¹ Nicolaus Copernicus Astronomical Center of the Polish Academy of Sciences, ul. Bartycka 18, 00-716 Warszawa, Poland
² Center for Astrophysics and Space Sciences, University of California, San Diego, 9500 Gilman Drive, La Jolla, CA 92093-0424, USA
³ Leibniz-Institut für Astrophysik Potsdam, An der Sternwarte 16, 14482 Potsdam, Germany
⁴ Dr. Karl Remeis-Observatory & ECAP, Friedrich-Alexander-Universität Erlangen-Nürnberg, Sternwartstr. 7, 96049 Bamberg, Germany
⁵ Center for Theoretical Physics, Polish Academy of Sciences, Al. Lotników 32/46, 02-668 Warszawa, Poland
⁶ Division of Physics, Mathematics and Astronomy, California Institute of Technology, Pasadena, CA 91125, USA
⁷ Department of Astronomy, University of Maryland, College Park, MD 20742, USA
⁸ Department of Astronomy, Vanderbilt University, 6301 Stevenson Center, Nashville, TN 37235, USA
⁹ Astronomical Observatory, University of Warsaw, Al. Ujazdowskie 4, 00-478 Warszawa, Poland
¹⁰ Space Telescope Science Institute, 3700 San Martin Drive, Baltimore, MD 21218, USA
¹¹ Department of Physics, University of Johannesburg, Kingsway, 2006 Auckland Park, Johannesburg, South Africa
¹² South African Astronomical Observatory, PO Box 9 Observatory, 7935 Cape Town South Africa
¹³ Department of Astronomy, University of Cape Town, Private Bag X3, Rondebosch 7701, South Africa
¹⁴ Department of Physics, University of the Free State, PO Box 339 Bloemfontein 9300, South Africa
¹⁵ Institut d’Astrophysique et de Géophysique, Université de Liège, Allée du six août 19c, B-4000 Liége (Sart-Tilman), Belgium
¹⁶ Max Planck Institute for Extraterrestrial Physics, Giessenbachstrasse, D-85741 Garching, Germany
¹⁷ Department of Physics & McDonnell Center for the Space Sciences, Washington University in St. Louis, 1 Brookings Drive, St. Louis, MO 63130, USA
¹⁸ Lehrstuhl für Astronomie, Universität Würzburg, Emil-Fischer-Straße 31, 97074 Würzburg, Germany

^⋆ Corresponding author: tathagata@camk.edu.pl

Received: 15 September 2023
Accepted: 1 August 2025

Abstract

Context. Multiwavelength studies of transients in actively accreting supermassive black holes have revealed that large-amplitude variability is frequently linked to significant changes in the optical spectra. This phenomenon is known as a changing-look active galactic nucleus (CLAGN).

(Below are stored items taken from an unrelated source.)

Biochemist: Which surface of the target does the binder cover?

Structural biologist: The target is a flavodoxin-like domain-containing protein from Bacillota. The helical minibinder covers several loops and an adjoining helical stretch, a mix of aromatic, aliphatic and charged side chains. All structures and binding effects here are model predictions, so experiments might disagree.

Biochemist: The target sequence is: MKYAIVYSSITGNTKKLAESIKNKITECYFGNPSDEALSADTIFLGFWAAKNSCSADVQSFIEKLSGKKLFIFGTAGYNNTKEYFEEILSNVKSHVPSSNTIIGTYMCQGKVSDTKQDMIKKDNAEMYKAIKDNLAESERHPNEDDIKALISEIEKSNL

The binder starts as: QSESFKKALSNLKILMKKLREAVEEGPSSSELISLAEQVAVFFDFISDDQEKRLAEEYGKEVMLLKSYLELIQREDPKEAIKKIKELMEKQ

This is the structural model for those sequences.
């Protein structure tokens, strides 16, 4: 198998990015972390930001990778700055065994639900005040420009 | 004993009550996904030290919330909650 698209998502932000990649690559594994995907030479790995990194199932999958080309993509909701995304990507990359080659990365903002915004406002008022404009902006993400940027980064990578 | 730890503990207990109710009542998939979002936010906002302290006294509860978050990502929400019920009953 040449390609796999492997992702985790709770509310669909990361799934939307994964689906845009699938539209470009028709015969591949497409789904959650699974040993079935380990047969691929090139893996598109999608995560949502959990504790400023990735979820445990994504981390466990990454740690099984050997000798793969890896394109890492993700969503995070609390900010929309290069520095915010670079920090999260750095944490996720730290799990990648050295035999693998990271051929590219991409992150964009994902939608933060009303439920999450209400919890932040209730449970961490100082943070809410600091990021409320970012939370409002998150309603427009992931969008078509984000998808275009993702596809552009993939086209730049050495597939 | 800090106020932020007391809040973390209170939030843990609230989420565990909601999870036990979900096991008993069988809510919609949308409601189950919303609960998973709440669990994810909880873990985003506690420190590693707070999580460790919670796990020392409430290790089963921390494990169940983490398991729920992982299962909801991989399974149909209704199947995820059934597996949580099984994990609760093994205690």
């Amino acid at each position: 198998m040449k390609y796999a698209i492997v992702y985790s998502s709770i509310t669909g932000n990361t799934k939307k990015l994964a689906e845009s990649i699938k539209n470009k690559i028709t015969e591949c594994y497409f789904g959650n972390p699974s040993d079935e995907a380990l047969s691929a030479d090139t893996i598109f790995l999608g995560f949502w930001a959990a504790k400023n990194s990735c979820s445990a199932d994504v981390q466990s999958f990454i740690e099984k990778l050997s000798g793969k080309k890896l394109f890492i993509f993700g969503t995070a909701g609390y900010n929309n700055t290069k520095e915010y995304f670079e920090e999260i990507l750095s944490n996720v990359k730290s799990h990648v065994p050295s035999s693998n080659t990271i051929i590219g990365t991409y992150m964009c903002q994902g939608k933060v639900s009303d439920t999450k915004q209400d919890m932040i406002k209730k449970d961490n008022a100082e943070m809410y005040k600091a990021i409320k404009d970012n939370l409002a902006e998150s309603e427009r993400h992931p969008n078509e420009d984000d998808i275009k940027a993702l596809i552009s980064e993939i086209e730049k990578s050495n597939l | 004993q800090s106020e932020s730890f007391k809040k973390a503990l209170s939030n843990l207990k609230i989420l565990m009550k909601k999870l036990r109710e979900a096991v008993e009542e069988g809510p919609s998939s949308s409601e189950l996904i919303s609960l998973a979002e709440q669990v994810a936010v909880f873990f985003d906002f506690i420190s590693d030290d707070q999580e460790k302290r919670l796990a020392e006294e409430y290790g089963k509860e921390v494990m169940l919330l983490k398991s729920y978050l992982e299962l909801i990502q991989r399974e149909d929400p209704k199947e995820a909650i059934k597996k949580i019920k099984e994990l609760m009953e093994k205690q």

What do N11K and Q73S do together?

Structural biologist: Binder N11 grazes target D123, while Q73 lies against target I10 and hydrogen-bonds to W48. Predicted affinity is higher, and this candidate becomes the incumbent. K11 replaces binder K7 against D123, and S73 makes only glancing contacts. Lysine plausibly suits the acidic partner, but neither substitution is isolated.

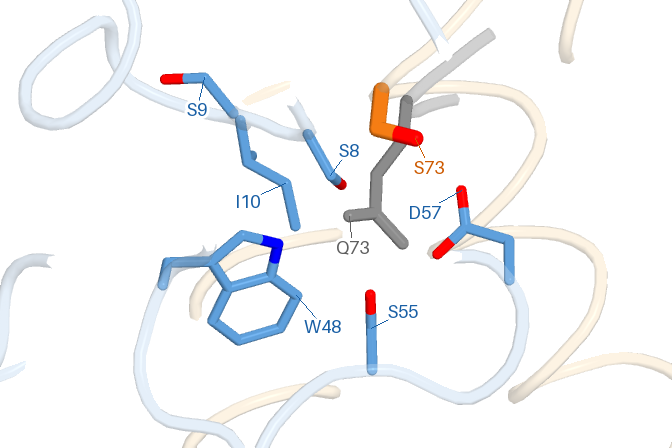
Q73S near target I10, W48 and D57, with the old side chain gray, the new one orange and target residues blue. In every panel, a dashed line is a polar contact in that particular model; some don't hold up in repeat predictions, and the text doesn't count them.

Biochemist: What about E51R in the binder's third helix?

Aims. In 2020, the Zwicky Transient Facility detected a transient flaring event in the type 1.9 AGN LEDA 1154204, wherein the brightness sharply increased by 0.55 mag in one month and then began to decay. Spectrum Roentgen Gamma (SRG)/eROSITA also observed the object as part of its all-sky X-ray surveys after the flare had started to decay.

Methods. We performed a three-year multiwavelength follow-up campaign to track the spectral and temporal characteristics of the source during the post-flare fading. This campaign included optical spectroscopy, X-ray spectroscopy and photometry, and ultraviolet, optical, and infrared continuum photometry.

Results. Optical spectra taken near the flare peak revealed a broad double-peaked Hβ emission and a blue continuum, neither of which were detected in a 2005 archival spectrum. The broad Hβ had increased by a factor of > 5–6. From late 2020 through 2023, the broad Balmer-line flux faded as the continuum faded, and the Balmer decrement increased by ∼2.2. This is consistent with the expected ionization response. The X-ray spectrum exhibits no significant spectral variability despite dramatic flux variation of a factor of 17. There is no evidence of a soft X-ray excess, which indicates an energetically unimportant warm corona.

Conclusions. The transient event was likely triggered by a disk instability in a preexisting AGN-like accretion flow that culminated in the observed multiwavelength variability (X-rays via thermal Comptonization, illumination of the broad-line region, and infrared dust echo) and in the CLAGN event.